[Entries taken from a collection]
>>>

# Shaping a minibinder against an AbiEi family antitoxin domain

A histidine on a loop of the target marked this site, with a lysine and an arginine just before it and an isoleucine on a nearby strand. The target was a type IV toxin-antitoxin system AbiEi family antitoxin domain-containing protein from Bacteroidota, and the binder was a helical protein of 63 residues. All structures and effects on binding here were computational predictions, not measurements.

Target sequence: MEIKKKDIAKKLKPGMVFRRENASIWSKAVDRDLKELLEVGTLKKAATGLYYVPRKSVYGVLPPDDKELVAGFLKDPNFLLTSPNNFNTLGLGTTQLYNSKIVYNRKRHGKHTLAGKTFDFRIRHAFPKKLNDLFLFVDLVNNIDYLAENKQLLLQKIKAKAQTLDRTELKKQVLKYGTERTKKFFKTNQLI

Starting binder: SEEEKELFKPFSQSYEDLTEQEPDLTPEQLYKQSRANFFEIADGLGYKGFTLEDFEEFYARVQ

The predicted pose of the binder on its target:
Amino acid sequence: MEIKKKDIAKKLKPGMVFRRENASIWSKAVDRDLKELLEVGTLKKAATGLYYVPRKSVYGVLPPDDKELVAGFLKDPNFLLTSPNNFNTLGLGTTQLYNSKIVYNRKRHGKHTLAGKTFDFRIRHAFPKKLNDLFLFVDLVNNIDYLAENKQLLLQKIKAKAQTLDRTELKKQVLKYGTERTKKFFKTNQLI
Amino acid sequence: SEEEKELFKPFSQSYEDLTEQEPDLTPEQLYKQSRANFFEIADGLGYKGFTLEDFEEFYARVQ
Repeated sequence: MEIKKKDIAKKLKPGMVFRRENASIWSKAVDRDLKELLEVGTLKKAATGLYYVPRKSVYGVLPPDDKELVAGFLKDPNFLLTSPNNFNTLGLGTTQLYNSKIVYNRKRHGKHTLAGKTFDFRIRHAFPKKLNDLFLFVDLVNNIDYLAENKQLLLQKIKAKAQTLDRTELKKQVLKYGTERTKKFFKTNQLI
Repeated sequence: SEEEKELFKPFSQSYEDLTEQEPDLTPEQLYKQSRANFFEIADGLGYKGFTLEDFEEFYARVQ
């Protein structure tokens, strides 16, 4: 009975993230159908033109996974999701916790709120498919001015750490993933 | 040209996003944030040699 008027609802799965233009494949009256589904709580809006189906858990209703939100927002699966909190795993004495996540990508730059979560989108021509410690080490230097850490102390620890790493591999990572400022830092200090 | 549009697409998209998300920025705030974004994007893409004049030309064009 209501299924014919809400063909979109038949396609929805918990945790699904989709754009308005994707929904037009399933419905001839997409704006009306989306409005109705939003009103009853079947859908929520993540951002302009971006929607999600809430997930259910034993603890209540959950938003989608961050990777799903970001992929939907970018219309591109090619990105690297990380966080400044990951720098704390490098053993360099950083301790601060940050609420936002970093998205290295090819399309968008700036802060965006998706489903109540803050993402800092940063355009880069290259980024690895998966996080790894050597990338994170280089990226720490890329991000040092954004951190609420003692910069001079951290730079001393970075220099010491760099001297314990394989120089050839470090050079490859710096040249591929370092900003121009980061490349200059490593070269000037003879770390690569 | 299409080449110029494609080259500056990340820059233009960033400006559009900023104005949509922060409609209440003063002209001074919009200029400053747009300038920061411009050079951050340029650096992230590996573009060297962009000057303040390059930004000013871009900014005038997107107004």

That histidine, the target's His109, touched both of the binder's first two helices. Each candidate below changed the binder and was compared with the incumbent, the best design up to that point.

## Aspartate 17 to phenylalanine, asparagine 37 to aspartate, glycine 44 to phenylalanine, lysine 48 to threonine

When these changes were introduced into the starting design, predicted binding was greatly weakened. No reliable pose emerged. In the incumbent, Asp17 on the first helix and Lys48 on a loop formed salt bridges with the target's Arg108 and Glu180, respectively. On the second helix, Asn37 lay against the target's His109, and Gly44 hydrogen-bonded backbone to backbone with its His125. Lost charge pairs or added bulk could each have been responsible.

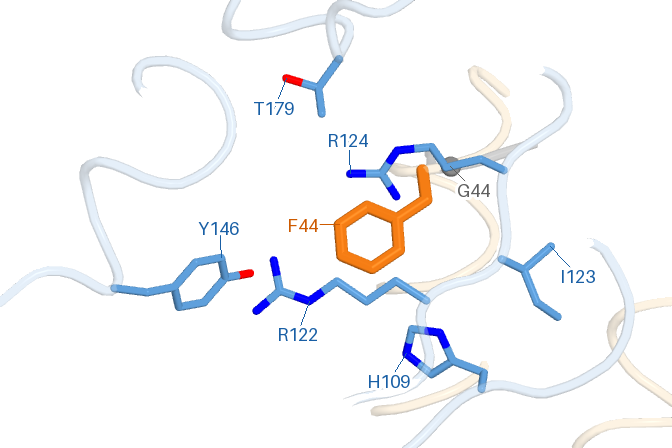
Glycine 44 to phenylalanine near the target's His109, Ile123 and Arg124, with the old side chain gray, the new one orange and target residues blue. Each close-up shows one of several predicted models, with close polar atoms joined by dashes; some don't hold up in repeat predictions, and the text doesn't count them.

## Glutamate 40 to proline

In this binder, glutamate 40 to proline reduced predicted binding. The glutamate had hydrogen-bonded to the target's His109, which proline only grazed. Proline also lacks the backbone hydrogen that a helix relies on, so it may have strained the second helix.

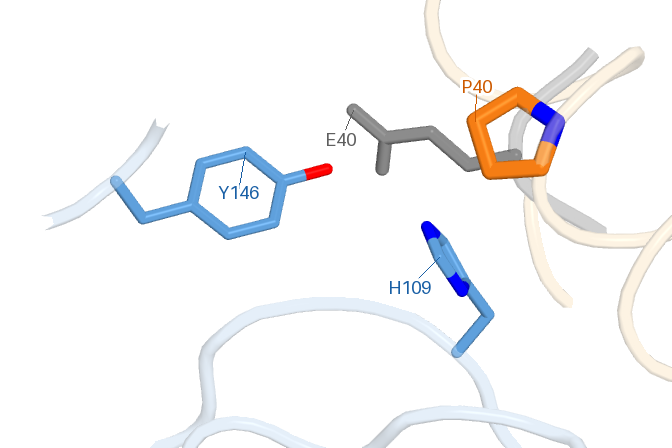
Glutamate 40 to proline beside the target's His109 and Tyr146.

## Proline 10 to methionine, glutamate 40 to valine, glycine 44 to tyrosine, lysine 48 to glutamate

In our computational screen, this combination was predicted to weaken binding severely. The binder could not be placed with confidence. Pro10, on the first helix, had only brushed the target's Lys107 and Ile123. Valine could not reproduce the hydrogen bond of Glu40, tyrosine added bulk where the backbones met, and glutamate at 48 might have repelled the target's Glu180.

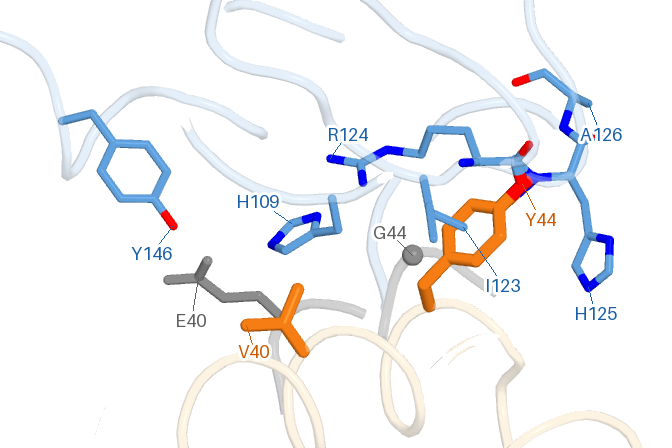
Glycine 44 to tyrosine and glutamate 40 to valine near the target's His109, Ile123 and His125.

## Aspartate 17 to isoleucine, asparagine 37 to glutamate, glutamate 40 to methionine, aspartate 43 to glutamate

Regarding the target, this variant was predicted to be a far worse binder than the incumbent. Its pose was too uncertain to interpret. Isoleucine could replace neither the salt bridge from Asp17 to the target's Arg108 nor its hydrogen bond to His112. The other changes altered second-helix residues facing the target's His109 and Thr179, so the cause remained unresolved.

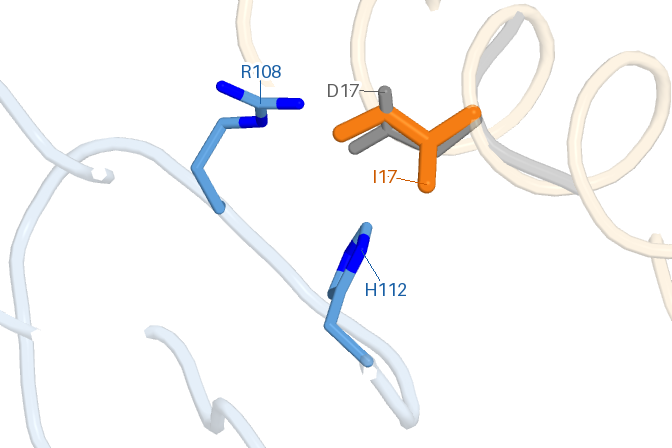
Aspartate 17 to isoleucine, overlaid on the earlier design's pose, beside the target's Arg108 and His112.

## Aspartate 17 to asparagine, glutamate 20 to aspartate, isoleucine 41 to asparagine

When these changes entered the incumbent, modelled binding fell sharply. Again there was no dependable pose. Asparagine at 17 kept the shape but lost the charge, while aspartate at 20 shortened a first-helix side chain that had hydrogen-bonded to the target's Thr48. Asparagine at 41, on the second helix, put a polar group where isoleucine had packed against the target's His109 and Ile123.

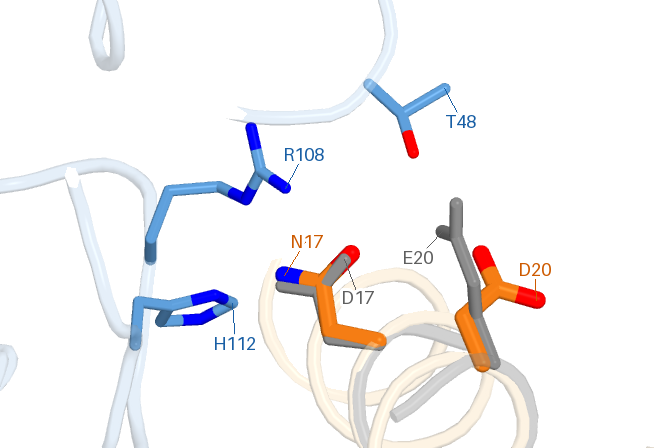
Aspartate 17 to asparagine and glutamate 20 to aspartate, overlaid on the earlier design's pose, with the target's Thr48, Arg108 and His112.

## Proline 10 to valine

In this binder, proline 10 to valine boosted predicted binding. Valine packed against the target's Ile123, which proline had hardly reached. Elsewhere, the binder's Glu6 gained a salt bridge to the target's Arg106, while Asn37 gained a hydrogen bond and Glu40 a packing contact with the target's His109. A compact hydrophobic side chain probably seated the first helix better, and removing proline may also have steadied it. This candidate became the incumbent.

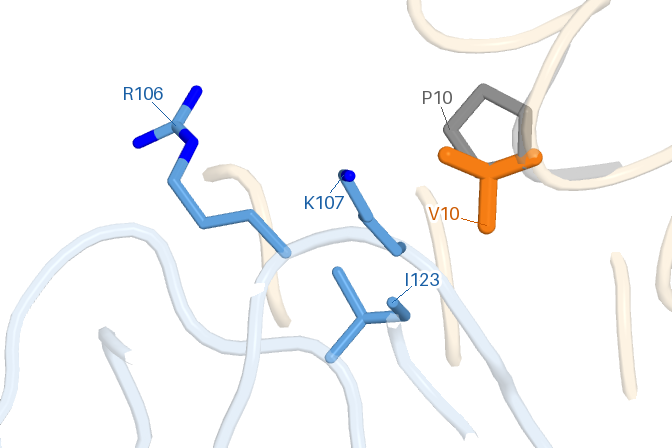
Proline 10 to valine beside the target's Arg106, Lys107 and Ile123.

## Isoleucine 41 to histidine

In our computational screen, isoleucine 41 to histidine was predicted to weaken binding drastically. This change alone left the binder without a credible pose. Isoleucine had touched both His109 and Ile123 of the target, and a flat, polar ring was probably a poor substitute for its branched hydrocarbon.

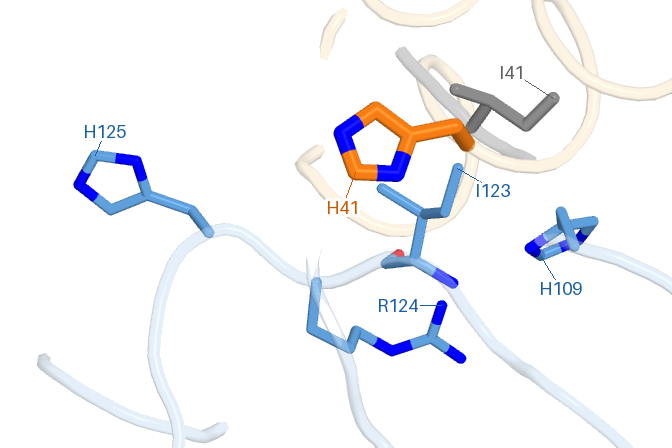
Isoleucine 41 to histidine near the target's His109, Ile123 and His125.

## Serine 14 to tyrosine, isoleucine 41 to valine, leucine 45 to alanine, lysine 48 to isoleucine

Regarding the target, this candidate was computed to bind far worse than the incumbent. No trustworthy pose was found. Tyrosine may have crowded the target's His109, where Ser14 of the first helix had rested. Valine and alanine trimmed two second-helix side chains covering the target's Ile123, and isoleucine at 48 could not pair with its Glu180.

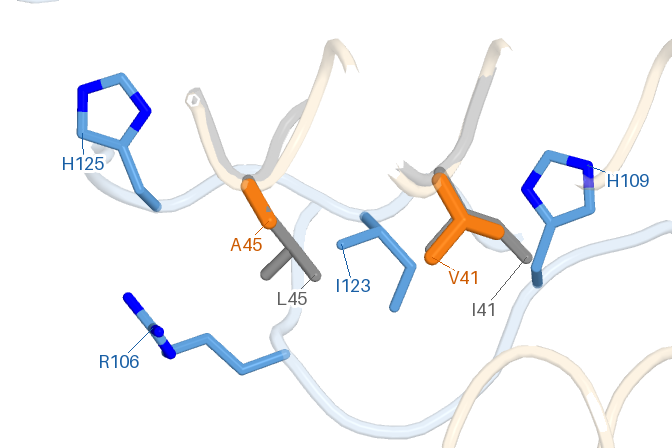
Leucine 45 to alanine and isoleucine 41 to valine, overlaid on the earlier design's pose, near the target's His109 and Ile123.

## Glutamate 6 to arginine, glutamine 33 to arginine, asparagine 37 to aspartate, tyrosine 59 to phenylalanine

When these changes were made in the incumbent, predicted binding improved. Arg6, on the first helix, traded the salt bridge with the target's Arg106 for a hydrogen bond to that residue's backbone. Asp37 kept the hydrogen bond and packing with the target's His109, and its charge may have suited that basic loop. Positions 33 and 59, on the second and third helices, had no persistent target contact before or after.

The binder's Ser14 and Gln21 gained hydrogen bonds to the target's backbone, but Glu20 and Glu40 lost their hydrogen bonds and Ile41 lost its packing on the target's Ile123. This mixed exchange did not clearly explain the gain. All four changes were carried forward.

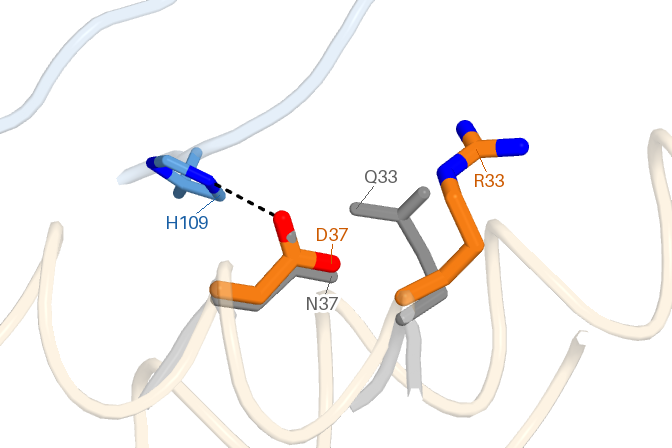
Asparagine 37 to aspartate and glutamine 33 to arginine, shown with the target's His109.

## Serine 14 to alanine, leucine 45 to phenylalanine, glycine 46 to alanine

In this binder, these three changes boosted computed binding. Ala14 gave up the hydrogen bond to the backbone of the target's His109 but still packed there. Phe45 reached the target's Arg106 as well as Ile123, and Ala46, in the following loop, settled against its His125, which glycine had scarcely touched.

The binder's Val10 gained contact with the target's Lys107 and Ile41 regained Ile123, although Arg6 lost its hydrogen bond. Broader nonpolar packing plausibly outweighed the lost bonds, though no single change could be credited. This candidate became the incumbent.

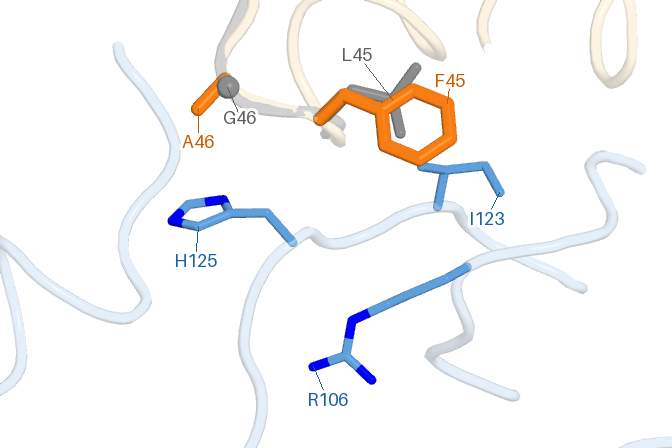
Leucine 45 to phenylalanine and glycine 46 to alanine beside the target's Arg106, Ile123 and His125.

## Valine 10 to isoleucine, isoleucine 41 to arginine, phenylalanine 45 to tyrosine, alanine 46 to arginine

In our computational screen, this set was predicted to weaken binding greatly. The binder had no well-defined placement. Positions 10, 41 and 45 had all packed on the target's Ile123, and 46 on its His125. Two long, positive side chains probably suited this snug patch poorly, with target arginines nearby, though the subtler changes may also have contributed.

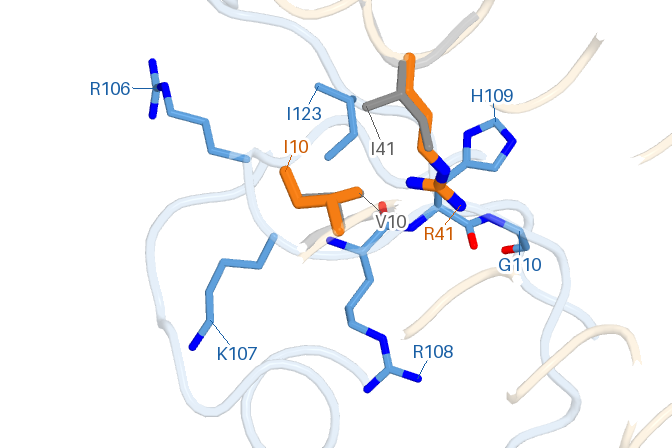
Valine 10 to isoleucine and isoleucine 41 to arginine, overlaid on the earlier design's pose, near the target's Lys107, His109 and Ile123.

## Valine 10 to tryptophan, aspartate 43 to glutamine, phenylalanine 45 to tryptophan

<<<

What to do
Although the records above contain pictures, the copy must not; set down exactly the lines from the one with "In our computational screen, isoleucine" up to and including the one with "When these changes were made".

Answer space
In our computational screen, isoleucine 41 to histidine was predicted to weaken binding drastically. This change alone left the binder without a credible pose. Isoleucine had touched both His109 and Ile123 of the target, and a flat, polar ring was probably a poor substitute for its branched hydrocarbon.

Isoleucine 41 to histidine near the target's His109, Ile123 and His125.

## Serine 14 to tyrosine, isoleucine 41 to valine, leucine 45 to alanine, lysine 48 to isoleucine

Regarding the target, this candidate was computed to bind far worse than the incumbent. No trustworthy pose was found. Tyrosine may have crowded the target's His109, where Ser14 of the first helix had rested. Valine and alanine trimmed two second-helix side chains covering the target's Ile123, and isoleucine at 48 could not pair with its Glu180.

Leucine 45 to alanine and isoleucine 41 to valine, overlaid on the earlier design's pose, near the target's His109 and Ile123.

## Glutamate 6 to arginine, glutamine 33 to arginine, asparagine 37 to aspartate, tyrosine 59 to phenylalanine

When these changes were made in the incumbent, predicted binding improved. Arg6, on the first helix, traded the salt bridge with the target's Arg106 for a hydrogen bond to that residue's backbone. Asp37 kept the hydrogen bond and packing with the target's His109, and its charge may have suited that basic loop. Positions 33 and 59, on the second and third helices, had no persistent target contact before or after.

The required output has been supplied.